▶ [Task description]: Find the lines in the records that carry the word "recognition". Copy each one.

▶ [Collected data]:
*** Begin section ***

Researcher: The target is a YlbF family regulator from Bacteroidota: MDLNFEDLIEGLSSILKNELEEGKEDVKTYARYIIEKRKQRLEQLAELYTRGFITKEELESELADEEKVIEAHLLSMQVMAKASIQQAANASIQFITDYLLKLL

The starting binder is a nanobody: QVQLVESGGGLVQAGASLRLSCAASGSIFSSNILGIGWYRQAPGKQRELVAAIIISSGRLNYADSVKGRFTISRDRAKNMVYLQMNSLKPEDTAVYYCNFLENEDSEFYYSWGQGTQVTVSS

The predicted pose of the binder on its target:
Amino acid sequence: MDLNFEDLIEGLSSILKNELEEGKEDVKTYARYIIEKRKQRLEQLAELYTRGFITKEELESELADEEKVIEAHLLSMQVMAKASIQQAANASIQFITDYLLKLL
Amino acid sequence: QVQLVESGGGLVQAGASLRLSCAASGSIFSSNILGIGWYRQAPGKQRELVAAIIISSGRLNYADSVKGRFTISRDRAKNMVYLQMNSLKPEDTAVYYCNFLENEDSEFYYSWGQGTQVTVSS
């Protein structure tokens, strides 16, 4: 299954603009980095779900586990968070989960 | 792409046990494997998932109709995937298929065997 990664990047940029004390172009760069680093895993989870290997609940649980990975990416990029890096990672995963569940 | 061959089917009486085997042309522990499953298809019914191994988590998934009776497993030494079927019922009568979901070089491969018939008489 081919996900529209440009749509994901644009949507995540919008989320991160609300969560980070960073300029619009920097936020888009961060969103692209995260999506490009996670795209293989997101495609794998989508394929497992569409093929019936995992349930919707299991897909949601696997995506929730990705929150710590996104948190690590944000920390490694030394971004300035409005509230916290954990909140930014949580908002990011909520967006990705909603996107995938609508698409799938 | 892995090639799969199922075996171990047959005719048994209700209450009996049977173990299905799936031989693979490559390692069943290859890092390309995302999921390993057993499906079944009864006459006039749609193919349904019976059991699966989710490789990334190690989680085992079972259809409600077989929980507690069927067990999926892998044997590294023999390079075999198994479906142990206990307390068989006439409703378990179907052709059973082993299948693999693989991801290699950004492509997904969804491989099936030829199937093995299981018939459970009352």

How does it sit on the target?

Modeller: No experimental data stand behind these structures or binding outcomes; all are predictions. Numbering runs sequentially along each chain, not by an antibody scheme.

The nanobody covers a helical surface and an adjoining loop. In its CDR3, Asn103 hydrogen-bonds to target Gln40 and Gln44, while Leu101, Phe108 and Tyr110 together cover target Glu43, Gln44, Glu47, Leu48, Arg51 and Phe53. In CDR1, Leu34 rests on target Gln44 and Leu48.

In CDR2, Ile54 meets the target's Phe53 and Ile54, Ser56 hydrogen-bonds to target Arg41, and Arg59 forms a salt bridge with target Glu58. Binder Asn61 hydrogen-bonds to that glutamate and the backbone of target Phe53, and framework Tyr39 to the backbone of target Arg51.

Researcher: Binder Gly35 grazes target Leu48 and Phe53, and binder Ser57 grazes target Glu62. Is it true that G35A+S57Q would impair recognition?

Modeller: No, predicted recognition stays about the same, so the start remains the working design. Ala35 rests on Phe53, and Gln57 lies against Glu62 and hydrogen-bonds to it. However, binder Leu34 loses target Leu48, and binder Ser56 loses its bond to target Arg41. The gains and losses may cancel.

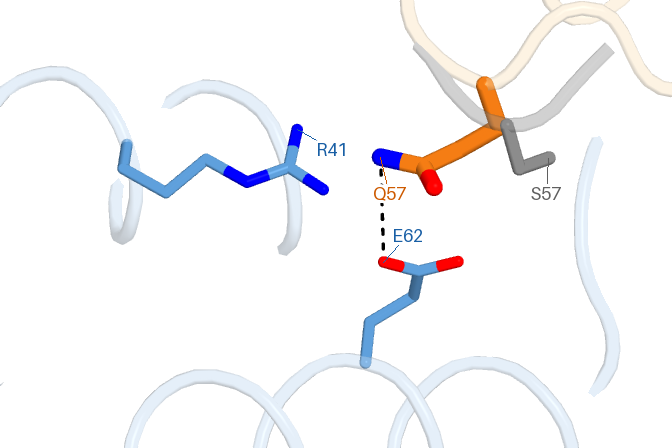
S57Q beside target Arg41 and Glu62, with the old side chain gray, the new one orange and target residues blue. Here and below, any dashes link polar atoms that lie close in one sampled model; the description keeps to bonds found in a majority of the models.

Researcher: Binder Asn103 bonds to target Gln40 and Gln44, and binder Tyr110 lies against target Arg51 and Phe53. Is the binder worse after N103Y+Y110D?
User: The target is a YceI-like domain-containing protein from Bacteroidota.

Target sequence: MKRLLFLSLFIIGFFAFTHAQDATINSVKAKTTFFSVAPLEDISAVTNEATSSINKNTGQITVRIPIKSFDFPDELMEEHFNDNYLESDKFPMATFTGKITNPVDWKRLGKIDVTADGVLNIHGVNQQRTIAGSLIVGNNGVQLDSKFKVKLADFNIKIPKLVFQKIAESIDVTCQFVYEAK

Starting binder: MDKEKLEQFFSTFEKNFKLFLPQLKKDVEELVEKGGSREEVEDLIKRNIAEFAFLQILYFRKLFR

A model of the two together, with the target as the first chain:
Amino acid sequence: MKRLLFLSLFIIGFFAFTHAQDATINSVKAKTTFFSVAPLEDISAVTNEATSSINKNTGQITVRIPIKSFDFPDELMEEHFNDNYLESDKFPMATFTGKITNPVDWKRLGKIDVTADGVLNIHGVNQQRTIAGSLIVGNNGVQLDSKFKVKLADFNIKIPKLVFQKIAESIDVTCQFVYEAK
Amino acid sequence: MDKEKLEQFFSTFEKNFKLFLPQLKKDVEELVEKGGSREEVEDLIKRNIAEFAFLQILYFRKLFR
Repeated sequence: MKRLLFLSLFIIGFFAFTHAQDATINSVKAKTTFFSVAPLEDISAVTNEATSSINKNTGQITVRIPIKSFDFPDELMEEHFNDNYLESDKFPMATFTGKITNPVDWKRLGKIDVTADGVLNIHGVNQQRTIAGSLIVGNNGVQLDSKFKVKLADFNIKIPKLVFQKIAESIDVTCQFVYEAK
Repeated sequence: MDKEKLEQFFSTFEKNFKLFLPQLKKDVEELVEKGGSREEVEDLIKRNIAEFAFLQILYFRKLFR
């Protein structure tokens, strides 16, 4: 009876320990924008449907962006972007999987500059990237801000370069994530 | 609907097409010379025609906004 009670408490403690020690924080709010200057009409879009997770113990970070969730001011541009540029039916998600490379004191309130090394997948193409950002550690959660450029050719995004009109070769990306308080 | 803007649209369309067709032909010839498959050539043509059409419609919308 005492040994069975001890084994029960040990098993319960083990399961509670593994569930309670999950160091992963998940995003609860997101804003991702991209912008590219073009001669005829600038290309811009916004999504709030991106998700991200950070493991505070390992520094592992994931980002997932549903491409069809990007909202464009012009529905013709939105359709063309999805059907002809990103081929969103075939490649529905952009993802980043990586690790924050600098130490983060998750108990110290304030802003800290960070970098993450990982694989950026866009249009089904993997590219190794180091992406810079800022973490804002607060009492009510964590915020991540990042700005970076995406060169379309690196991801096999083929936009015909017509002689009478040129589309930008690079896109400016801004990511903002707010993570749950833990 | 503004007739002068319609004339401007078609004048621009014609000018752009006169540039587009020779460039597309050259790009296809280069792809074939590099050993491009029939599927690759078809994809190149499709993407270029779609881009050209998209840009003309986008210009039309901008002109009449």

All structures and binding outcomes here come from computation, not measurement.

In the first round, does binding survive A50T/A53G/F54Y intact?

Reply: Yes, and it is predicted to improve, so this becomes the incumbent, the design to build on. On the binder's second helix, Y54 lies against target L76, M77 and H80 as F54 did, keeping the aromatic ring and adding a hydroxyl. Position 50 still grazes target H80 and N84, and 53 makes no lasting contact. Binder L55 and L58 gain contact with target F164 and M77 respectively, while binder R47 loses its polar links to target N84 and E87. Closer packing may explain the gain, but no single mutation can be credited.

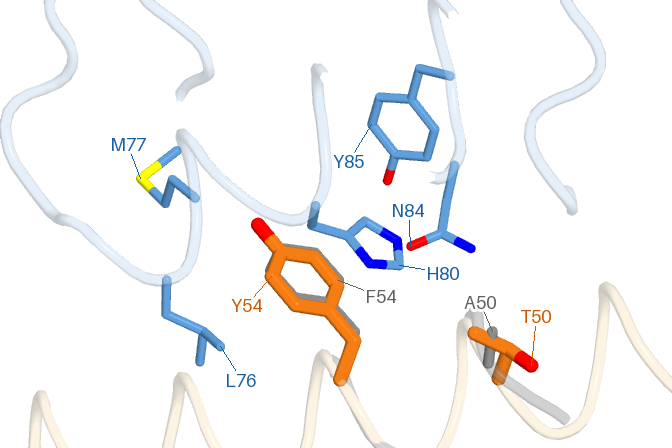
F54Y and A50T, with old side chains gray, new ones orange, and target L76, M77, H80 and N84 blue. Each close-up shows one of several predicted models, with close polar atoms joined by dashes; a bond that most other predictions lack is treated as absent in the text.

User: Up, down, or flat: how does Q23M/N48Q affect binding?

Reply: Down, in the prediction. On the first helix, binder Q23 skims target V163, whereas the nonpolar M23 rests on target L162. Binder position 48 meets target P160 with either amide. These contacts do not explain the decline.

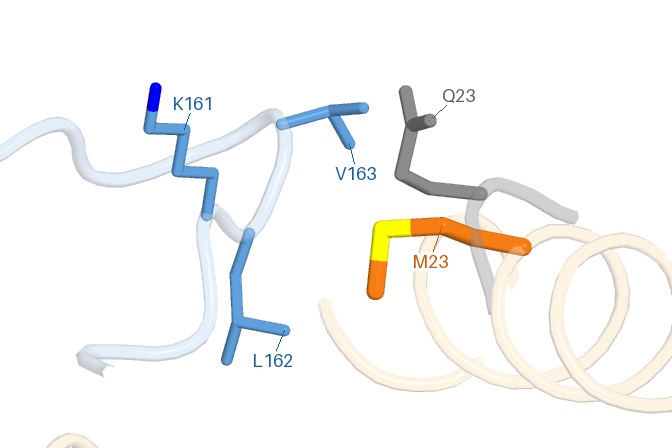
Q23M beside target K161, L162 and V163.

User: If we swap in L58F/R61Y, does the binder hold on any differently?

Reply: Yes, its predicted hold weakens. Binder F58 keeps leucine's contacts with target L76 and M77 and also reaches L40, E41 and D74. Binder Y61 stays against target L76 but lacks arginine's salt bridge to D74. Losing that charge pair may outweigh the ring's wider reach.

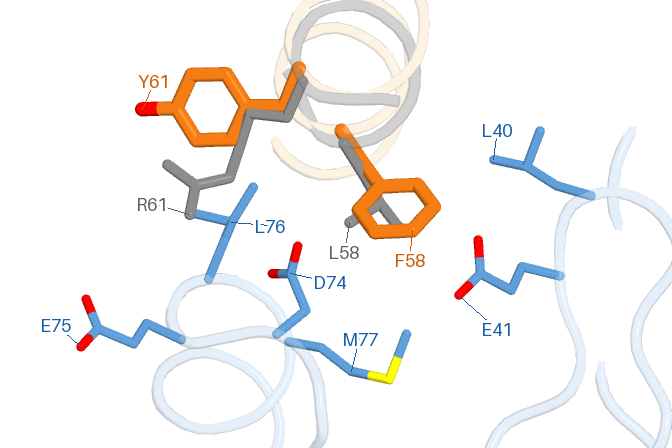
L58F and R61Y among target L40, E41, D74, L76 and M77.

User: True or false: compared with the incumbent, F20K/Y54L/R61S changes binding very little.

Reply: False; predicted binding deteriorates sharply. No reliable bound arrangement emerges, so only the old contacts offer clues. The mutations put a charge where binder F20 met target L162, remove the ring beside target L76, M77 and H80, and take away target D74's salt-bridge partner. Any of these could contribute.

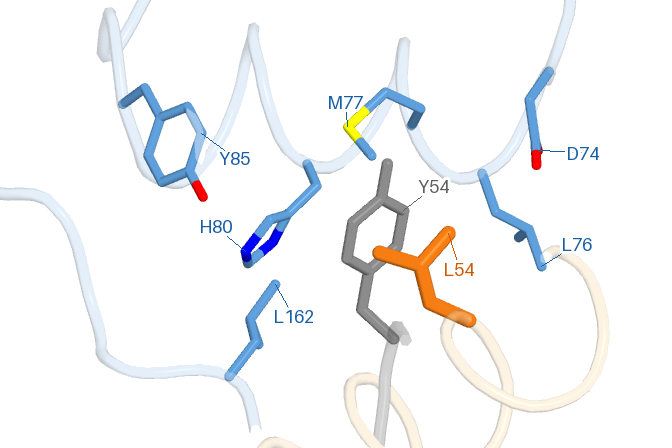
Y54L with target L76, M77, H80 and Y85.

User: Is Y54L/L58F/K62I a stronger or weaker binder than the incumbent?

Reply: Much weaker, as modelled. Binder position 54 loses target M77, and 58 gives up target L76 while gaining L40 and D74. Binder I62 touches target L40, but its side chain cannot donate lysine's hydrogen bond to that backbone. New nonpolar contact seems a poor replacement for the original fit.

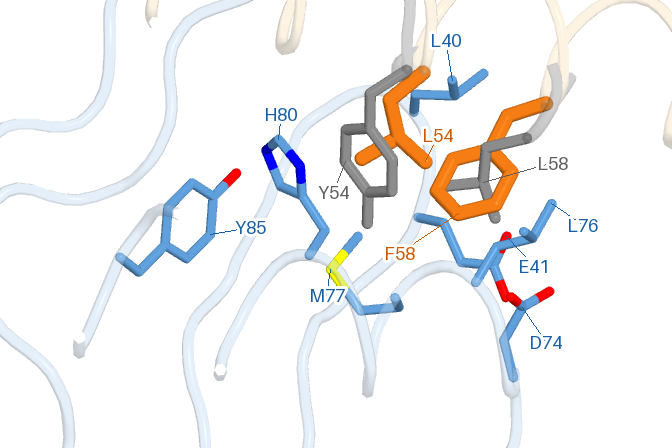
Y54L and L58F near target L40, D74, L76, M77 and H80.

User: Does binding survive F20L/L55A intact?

*** End section ***

▶ [Problem solution]:
Researcher: Binder Gly35 grazes target Leu48 and Phe53, and binder Ser57 grazes target Glu62. Is it true that G35A+S57Q would impair recognition?
Modeller: No, predicted recognition stays about the same, so the start remains the working design. Ala35 rests on Phe53, and Gln57 lies against Glu62 and hydrogen-bonds to it. However, binder Leu34 loses target Leu48, and binder Ser56 loses its bond to target Arg41. The gains and losses may cancel.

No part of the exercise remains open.